*EXERCISE INSTRUCTIONS*
Each line below from the "Solution: Yes, far" line through the "Leu34Met/Ile87Leu overlaid on" line, those two included, must be restated word for word; the pictures must not be.

*** Opening INPUT DATA ***

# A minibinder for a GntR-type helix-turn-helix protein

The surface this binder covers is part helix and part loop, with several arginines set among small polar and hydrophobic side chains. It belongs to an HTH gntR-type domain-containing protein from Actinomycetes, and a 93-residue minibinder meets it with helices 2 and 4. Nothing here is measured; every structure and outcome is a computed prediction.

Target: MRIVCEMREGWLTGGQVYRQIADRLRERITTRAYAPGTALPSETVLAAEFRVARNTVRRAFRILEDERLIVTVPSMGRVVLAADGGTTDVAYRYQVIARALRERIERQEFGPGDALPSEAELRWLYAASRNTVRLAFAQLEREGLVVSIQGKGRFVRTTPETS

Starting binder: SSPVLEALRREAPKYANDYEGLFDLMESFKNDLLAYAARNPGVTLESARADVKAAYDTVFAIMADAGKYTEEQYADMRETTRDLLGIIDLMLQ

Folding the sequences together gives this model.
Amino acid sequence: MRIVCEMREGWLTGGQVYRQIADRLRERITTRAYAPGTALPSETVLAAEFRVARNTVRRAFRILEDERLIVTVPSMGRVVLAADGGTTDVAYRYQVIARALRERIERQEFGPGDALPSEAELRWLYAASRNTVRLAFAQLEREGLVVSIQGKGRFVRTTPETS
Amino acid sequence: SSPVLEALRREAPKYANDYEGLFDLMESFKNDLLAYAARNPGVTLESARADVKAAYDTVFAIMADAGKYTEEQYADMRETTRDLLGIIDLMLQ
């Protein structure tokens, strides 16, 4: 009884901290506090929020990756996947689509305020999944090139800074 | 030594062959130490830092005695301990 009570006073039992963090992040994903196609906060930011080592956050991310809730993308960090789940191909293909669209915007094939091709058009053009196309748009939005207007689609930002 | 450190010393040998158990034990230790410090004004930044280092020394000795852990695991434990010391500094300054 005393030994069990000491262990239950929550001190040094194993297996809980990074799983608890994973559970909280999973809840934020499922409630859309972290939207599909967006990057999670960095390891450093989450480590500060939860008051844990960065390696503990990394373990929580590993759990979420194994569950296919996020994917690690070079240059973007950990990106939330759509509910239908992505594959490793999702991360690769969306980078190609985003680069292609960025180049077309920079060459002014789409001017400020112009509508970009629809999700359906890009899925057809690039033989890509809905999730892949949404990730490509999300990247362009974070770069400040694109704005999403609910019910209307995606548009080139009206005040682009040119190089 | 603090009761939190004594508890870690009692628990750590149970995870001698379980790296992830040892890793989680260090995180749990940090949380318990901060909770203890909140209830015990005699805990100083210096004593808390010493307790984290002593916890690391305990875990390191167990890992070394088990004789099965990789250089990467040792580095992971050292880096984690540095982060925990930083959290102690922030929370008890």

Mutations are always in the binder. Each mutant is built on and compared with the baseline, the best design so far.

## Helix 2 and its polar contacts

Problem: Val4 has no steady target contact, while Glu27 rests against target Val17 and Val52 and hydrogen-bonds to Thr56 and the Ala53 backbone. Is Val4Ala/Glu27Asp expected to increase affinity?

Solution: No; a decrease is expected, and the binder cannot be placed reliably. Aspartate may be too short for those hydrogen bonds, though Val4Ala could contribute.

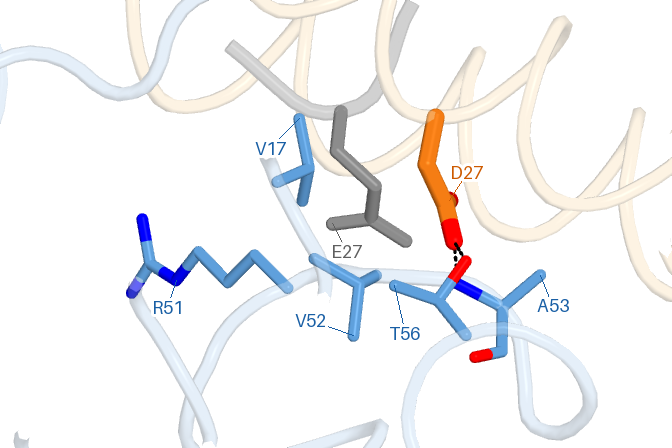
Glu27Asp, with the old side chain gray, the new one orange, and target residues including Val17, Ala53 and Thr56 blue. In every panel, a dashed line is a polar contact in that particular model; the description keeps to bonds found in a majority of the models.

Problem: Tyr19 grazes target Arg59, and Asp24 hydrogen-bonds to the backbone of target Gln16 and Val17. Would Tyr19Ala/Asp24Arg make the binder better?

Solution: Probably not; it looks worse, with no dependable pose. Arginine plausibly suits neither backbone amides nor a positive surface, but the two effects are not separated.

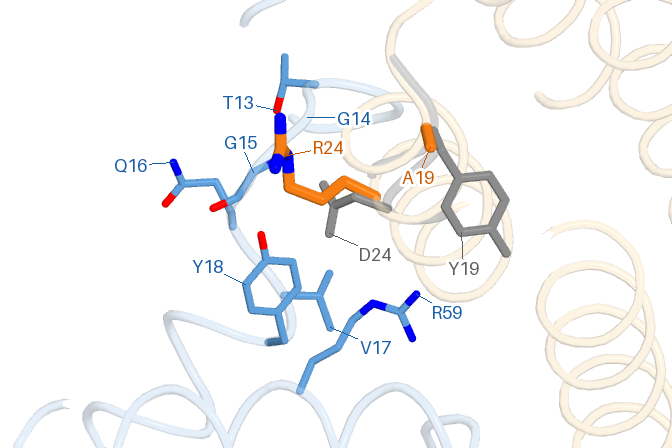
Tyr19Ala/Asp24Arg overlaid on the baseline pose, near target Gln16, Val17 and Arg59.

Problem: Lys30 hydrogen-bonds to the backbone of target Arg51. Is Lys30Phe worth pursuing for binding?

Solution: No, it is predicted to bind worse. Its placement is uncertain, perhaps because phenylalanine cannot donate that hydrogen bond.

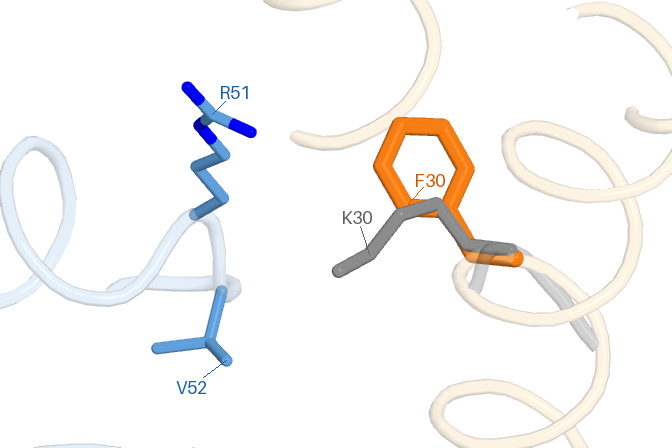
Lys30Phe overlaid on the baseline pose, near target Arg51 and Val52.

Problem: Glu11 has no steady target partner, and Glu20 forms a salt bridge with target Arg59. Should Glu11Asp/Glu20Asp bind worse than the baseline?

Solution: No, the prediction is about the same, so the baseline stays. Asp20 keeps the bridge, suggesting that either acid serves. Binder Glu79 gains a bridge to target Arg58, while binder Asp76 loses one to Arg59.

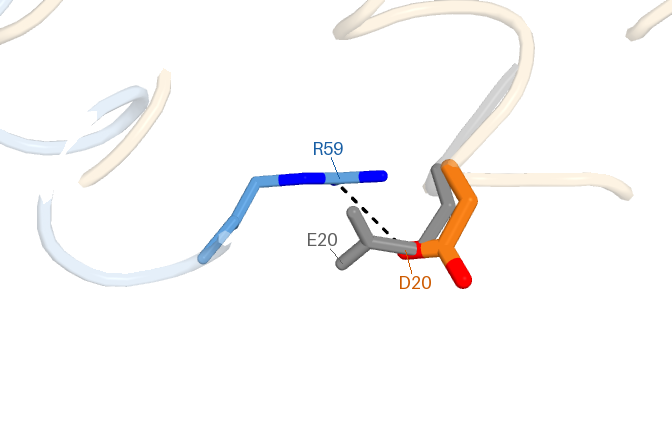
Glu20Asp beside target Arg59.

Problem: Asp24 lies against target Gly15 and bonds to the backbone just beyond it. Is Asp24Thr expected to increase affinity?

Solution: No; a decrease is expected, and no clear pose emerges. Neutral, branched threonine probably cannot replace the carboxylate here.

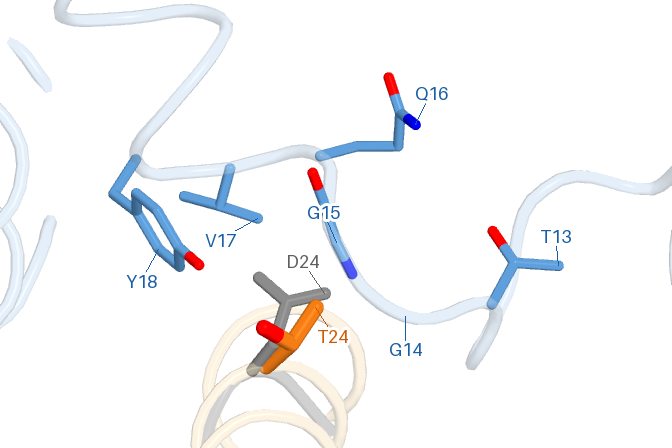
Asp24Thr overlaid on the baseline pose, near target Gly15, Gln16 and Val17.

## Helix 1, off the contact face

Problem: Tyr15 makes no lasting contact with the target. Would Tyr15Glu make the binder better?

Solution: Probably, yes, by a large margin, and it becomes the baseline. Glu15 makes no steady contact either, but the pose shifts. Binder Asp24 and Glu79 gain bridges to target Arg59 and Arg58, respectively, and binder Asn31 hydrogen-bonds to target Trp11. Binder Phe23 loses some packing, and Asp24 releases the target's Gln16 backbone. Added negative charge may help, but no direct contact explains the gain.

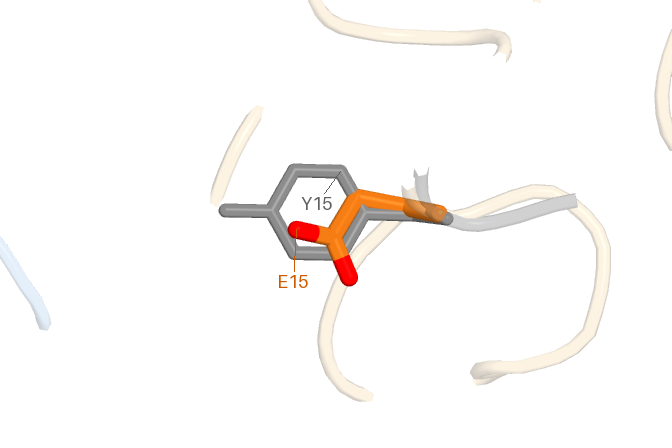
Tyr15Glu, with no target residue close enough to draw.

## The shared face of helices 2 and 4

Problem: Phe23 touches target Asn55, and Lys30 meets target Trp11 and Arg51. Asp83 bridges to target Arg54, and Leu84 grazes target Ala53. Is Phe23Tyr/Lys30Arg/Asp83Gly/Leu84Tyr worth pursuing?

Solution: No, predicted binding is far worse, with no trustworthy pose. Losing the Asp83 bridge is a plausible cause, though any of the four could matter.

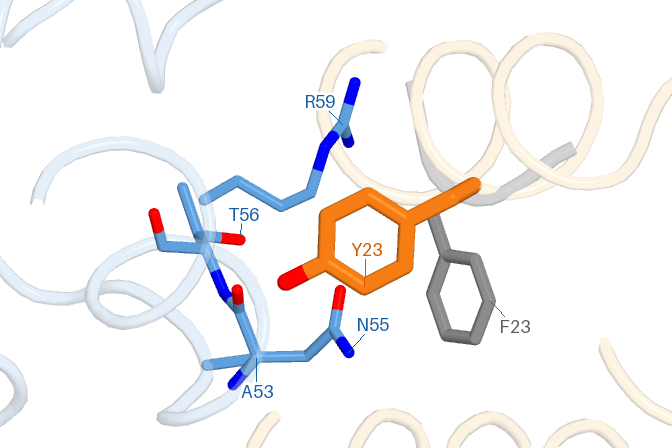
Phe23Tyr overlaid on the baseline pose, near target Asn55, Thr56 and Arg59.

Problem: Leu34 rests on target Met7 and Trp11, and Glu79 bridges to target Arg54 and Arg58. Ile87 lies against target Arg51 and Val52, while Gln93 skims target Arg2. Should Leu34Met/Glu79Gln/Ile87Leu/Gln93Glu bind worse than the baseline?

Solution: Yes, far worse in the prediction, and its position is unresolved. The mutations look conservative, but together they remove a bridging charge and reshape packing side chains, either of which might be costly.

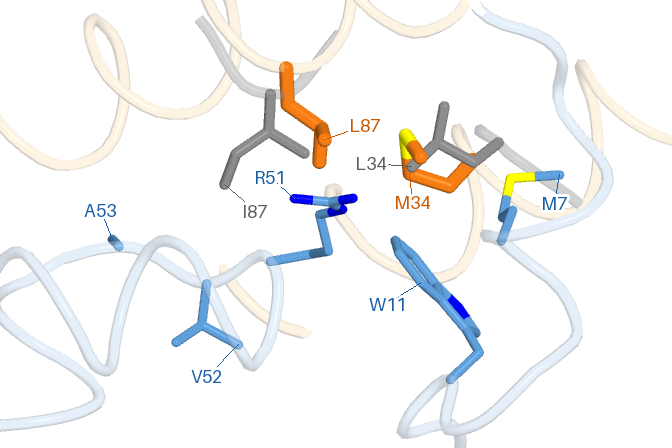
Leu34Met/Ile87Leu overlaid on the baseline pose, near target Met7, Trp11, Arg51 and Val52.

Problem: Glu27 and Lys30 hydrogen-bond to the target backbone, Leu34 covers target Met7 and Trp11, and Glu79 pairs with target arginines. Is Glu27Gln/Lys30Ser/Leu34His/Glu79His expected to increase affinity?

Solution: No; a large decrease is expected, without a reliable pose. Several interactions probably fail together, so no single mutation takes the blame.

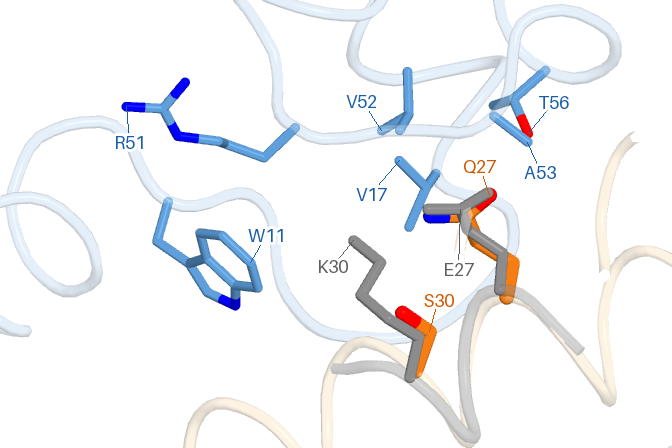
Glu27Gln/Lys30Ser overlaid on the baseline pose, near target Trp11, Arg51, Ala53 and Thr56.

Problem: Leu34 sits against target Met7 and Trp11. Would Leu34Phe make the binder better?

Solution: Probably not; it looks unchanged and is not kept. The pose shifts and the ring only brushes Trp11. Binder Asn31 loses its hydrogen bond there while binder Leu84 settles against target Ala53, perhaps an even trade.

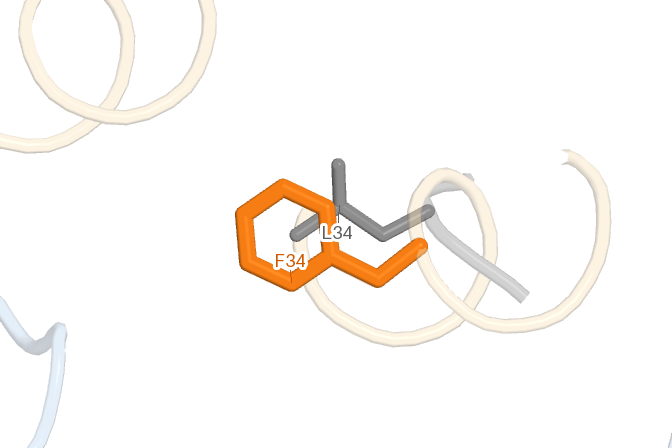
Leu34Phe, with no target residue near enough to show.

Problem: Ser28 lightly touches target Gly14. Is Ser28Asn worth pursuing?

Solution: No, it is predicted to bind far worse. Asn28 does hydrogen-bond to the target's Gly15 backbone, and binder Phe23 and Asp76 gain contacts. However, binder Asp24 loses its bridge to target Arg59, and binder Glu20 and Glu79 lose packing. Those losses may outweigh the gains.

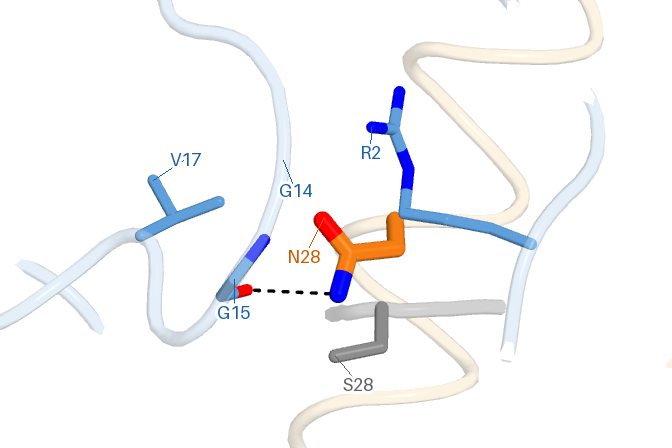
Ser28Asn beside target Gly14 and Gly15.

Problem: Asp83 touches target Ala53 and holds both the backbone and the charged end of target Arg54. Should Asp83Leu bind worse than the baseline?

*** Closing INPUT DATA ***

*REPLY*
Solution: Yes, far worse in the prediction, and its position is unresolved. The mutations look conservative, but together they remove a bridging charge and reshape packing side chains, either of which might be costly.

Leu34Met/Ile87Leu overlaid on the baseline pose, near target Met7, Trp11, Arg51 and Val52.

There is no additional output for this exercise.